Pada 5 Agustus, Khan divonis bersalah oleh pengadilan karena tidak mengungkapkan hadiah yang dia terima dari pemerintah dan pemimpin asing selama menjabat sebagai perdana menteri antara 2018 dan 2022. Khan menghadapi lebih dari 100 kasus sejak ia kalah dalam mosi kepercayaan di parlemen pada April 2022. Dia dipenjara di Kota Attock yang terletak sekitar 88 kilometer dari Islamabad.
Khan juga dilarang oleh komisi pemilu Pakistan untuk ikut serta dalam pemilu selama lima tahun setelah ia dipenjara. Keputusan IHC diambil beberapa hari setelah Mahkamah Agung Pakistan menyatakan bahwa putusan pengadilan memiliki kecacatan prosedural.
Sebelumnya pada Selasa, partai Pakistan Tehreek-e-Insaf (PTI) yang mendukung Khan mengajukan permohonan ke IHC, dan meminta larangan kepada pihak berwenang untuk menangkap kembali Khan. Ketua PTI diberikan keringanan lagi oleh pengadilan di Provinsi Balochistan yang membatalkan kasus penghasutan terhadapnya.
Namun, kendati ada dua perintah pengadilan, permasalahan hukum Khan diperkirakan akan terus berlanjut. Pekan lalu, pengadilan antiterorisme di Lahore mengizinkan polisi untuk menahan dan menginterogasi Khan sehubungan dengan kekerasan yang terjadi setelah penahanan singkat pemimpin oposisi tersebut pada Mei tahun ini.
Pemerintah menuduh para anggota PTI berada di balik kekerasan tersebut dan melancarkan tindakan keras. Polisi menangkap ribuan pemimpin dan pendukung PTI.
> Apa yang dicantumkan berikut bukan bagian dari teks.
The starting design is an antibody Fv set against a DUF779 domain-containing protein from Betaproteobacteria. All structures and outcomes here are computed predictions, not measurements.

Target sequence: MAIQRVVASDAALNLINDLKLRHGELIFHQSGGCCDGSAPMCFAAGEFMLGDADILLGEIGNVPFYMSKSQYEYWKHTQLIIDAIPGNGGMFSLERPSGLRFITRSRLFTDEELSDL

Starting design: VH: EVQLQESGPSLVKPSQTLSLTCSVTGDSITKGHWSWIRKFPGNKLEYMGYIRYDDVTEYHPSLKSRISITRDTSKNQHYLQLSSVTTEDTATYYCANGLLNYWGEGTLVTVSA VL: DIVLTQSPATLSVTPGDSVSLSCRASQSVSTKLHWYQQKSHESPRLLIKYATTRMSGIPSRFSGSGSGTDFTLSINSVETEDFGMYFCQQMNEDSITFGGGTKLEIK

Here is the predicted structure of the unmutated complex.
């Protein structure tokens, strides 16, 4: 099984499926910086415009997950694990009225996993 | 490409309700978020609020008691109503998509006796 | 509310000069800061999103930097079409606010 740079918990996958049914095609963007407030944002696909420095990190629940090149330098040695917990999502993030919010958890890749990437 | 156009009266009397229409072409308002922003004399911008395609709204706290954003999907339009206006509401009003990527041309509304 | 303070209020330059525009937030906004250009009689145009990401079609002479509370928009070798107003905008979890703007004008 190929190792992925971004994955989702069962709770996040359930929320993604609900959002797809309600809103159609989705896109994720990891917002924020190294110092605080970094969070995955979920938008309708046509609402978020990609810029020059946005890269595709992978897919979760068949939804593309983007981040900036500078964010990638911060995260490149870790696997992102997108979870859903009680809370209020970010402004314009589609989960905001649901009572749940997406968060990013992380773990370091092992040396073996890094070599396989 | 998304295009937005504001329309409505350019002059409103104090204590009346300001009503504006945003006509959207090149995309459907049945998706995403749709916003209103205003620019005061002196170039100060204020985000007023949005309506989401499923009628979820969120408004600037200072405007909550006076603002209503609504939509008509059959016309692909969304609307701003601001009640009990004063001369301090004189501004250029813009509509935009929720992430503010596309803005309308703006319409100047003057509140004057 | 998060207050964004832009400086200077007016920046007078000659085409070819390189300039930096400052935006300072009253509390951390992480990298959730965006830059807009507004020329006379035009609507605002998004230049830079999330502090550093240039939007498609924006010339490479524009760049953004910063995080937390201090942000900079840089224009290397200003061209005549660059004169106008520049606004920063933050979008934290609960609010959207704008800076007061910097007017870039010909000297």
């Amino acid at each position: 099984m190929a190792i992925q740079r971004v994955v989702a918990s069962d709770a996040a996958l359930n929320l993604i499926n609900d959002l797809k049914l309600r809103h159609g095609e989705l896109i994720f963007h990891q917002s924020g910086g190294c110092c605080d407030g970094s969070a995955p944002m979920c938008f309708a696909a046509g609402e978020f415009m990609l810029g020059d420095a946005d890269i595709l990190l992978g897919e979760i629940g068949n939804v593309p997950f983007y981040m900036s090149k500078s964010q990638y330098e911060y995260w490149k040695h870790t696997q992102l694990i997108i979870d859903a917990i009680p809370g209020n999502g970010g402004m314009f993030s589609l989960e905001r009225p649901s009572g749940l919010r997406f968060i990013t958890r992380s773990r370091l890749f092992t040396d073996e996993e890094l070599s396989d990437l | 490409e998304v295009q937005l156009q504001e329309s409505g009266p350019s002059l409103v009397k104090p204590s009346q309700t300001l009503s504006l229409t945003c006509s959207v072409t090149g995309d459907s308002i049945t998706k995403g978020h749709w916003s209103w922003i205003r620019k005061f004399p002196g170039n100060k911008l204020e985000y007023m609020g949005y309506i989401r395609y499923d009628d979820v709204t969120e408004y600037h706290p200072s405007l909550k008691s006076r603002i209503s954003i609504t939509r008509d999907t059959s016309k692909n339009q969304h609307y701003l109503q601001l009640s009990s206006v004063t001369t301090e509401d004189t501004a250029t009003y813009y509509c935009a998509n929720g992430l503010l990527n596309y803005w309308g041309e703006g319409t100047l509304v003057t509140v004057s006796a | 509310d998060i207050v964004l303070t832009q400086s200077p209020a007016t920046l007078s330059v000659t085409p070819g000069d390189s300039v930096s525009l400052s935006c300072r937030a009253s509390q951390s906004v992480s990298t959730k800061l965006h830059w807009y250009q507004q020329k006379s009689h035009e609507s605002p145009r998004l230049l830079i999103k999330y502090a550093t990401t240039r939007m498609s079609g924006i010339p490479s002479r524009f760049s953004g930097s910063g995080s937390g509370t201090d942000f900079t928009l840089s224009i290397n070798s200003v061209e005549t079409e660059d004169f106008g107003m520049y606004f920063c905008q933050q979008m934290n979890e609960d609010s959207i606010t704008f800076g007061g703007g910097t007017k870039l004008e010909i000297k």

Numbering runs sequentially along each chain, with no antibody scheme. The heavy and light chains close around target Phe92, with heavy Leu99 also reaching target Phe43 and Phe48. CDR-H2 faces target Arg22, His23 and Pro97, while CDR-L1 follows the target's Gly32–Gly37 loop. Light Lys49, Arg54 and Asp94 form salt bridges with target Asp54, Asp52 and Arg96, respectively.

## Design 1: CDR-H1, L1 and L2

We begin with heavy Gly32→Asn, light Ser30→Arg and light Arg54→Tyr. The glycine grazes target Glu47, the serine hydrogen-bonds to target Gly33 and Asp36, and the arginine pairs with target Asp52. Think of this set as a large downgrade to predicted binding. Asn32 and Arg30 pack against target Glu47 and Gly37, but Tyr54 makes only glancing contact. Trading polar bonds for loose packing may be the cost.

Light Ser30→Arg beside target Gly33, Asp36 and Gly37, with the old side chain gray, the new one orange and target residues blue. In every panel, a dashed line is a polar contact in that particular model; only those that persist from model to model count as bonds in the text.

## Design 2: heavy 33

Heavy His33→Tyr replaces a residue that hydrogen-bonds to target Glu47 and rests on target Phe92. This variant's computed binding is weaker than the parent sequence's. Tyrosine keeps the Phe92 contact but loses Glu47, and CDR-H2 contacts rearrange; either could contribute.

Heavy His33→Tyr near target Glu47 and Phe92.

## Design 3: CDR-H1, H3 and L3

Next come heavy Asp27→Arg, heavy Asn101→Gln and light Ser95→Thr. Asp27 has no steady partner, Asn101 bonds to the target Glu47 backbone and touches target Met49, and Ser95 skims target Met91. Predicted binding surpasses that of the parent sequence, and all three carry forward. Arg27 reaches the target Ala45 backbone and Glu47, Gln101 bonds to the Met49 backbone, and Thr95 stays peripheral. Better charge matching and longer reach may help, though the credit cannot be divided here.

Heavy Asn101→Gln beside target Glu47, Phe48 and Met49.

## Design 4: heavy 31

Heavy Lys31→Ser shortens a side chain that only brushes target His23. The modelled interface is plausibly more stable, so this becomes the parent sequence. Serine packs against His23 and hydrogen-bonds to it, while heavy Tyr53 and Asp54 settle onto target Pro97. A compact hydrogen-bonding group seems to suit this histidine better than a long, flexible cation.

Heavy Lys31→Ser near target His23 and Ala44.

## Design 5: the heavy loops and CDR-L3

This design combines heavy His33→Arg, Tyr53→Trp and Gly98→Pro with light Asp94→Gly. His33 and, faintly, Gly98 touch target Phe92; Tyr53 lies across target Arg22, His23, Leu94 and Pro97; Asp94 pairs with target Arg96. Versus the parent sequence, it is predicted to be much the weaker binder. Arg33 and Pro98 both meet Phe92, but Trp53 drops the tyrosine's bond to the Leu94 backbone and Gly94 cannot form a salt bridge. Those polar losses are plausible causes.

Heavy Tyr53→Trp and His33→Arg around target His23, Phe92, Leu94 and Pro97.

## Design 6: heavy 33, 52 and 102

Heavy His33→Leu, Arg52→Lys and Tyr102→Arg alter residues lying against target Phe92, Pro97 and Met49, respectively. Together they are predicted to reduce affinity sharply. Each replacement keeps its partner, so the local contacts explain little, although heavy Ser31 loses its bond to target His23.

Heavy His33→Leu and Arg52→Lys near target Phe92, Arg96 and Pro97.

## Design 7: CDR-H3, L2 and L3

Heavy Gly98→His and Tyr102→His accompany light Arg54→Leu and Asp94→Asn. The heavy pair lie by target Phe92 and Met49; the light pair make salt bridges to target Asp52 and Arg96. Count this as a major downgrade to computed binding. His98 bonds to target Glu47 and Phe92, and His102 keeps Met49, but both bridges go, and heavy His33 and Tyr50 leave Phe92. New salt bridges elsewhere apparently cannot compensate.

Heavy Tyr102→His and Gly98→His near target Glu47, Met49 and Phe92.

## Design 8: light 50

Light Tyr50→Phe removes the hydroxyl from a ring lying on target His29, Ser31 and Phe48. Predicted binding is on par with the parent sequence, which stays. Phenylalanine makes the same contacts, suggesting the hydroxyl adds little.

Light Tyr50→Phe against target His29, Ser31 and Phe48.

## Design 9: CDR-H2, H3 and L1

Khan berulang kali menolak tuduhan tersebut. Dia mengatakan, pemerintah berusaha mencegahnya mengikuti pemilihan umum. Pakistan dijadwalkan mengadakan pemilu pada November. Namun hal tersebut tampaknya tidak mungkin terjadi tahun ini karena komisi pemilu sedang sibuk menyusun ulang daerah pemilihan berdasarkan sensus terbaru.